Complete as many repetitions as possible of each exercise in 1 minute. Complete the circuit 3-5 times, resting 1 minute between each circuit.

Myles Apparel Park Bench Workout Explosive Step-Ups

1. Explosive Step-Ups

- Place entire foot on bench

- Explode up, catch some air, and land on opposite foot

- Repeat back and forth while keeping feet flat on the bench and ground

    Coach's Note: "Make sure to stand up straight when you step up. You want full range of motion in your hips."

    Myles Apparel Park Bench Workout Wall Sit

    2. Wall Sit

    - Push back against back or side of the bench, or a nearby wall or tree

    - Keep hips and knees at the same with thighs parallel to the ground

    - Hold for as much of the minute as you can

      Coach's Note: "This is a classic isometric exercise that builds thigh strength."
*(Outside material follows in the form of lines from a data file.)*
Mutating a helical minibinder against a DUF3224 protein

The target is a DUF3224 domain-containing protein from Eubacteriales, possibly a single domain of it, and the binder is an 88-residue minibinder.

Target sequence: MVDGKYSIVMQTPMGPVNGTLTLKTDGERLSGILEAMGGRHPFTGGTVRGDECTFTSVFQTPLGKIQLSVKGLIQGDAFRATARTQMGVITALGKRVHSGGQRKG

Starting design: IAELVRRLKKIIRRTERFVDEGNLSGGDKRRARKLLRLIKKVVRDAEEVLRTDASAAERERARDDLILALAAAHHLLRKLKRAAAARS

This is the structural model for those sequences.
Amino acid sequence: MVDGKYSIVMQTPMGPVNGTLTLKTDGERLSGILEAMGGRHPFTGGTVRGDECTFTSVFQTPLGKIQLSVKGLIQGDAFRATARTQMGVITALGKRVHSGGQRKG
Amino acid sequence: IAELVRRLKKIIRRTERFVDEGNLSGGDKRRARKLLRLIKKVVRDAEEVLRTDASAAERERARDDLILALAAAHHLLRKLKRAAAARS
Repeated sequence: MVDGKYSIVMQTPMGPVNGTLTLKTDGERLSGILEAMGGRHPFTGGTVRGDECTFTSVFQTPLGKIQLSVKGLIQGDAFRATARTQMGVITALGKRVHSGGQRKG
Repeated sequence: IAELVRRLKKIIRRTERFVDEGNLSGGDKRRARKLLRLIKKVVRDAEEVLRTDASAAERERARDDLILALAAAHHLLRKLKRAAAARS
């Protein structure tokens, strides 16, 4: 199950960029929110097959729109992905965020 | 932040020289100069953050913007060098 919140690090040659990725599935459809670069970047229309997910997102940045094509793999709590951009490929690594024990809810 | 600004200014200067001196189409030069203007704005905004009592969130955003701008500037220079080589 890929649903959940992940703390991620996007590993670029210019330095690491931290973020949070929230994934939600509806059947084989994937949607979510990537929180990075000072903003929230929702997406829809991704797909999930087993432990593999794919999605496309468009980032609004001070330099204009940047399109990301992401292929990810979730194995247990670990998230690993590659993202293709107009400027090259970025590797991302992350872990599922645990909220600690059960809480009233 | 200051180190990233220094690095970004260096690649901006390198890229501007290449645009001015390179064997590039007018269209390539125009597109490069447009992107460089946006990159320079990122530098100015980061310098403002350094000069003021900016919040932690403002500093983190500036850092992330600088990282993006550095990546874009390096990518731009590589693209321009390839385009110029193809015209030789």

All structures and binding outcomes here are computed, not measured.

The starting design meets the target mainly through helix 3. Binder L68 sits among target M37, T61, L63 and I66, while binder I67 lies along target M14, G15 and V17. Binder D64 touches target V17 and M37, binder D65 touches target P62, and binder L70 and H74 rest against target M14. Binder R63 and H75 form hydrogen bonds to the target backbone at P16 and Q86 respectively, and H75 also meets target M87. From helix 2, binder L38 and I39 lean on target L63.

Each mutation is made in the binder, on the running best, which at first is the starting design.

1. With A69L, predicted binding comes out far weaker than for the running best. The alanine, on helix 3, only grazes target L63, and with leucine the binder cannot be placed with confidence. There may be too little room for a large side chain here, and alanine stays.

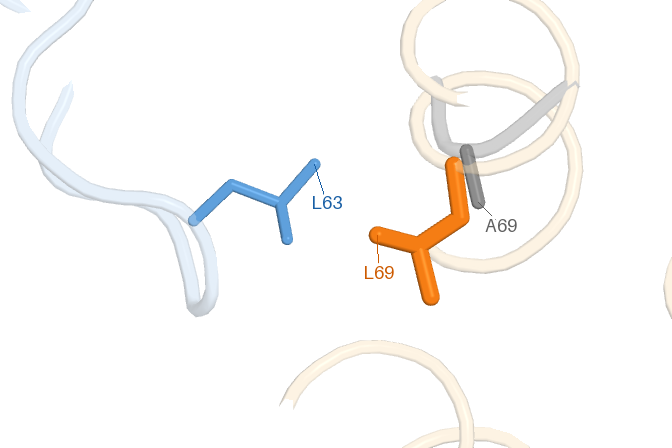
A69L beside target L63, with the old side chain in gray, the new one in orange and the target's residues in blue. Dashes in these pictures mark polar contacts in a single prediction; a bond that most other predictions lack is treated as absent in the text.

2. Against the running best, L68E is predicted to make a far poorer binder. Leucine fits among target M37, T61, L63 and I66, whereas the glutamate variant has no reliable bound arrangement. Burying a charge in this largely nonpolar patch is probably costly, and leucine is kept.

      Myles Apparel Park Bench Workout Plank Walk

      3. Plank Walk

      - Place feet on bench with hands on the ground 

      - Tighten core to keep heels, hips, and head in a straight line

      - Lift your right hand and right foot at the same time to "walk" toward the other end of the bench

        Coach's Note: "Focus on resisting the twisting motion created when you pick your hand and foot up."